All day fat snow has been falling–the kind that frosts my coat, clogs my eyelashes and makes me feel quite Puckish. This afternoon, friends and I are walking to Salvation Army to buy sweaters and flannel and Christmas presents. There is absolutely nothing I would rather be doing this particular Friday than tramping through northeast-midwest snow in a hat and red peacoat with the FamPan.
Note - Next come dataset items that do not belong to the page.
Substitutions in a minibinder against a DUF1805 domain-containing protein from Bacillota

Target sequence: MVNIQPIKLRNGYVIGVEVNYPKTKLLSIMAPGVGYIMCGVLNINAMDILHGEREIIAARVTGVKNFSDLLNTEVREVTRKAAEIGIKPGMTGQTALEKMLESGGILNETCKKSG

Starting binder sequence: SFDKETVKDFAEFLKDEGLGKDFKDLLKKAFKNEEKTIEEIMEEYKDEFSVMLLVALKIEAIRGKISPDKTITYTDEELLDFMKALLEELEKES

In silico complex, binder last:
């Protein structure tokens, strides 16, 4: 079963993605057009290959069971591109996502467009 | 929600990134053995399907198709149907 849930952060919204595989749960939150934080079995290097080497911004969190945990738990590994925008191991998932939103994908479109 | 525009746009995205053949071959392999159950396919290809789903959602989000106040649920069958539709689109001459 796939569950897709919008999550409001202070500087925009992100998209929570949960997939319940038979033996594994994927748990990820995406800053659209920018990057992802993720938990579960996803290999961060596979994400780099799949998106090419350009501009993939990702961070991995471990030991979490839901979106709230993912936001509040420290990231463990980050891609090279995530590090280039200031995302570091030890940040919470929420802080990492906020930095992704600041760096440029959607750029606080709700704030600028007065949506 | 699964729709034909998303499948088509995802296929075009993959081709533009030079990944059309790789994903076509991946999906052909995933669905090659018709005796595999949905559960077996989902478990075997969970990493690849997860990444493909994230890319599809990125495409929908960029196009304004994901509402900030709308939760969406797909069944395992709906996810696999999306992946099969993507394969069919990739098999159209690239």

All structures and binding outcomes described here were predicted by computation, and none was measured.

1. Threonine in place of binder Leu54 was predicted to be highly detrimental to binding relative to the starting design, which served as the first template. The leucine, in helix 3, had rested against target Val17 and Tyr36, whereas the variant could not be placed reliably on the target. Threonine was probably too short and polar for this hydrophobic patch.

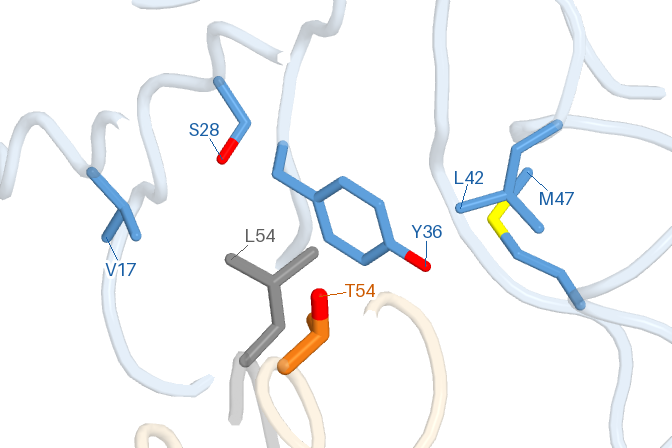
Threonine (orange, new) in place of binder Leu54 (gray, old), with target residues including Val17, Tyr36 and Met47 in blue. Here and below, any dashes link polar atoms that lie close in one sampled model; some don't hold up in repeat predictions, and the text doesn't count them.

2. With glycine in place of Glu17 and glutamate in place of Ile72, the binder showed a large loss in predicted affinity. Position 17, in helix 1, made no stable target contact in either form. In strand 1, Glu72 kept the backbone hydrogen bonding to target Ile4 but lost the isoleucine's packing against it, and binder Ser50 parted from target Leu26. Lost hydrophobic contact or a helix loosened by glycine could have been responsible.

When I woke up on the first of December to see the world white-washed, I groaned. “A great, suffocating blanket of ugh has descended,” I told myself, “not to rise again for months on end.” But I put on a sweater-dress and marched out to face it. Then came a peacoat in the mail. And boots out of my closet. And finally Christmas wormed into my soul, (“Well, in Whoville they say the Grinch’s small heart grew three sizes that day!”) and, also, the flakes gained weight. Really, who can resist a pudgy snowflake? It’s even more adorable than  pudgy baby! Dozens of them nestle in hair, looking for all the world like Titania’s Cobweb and Moth. When I open my mouth to speak, they wander right in tasting of Christmas and glitter. I catch them, and they melt, but while they last they look ever so cuddly. How could George Bailey have jumped off a bridge on a snowy night?

To me, until I tire of it, this snow is useless, glorious manna inspiring my most dire creativity. I will skip my way to Salvo, and buy the biggest sweaters, the brightest flannel, and the most devilishly perfect presents. If only this particular snowfall will keep up I, myself, may demand to carve the roast beast.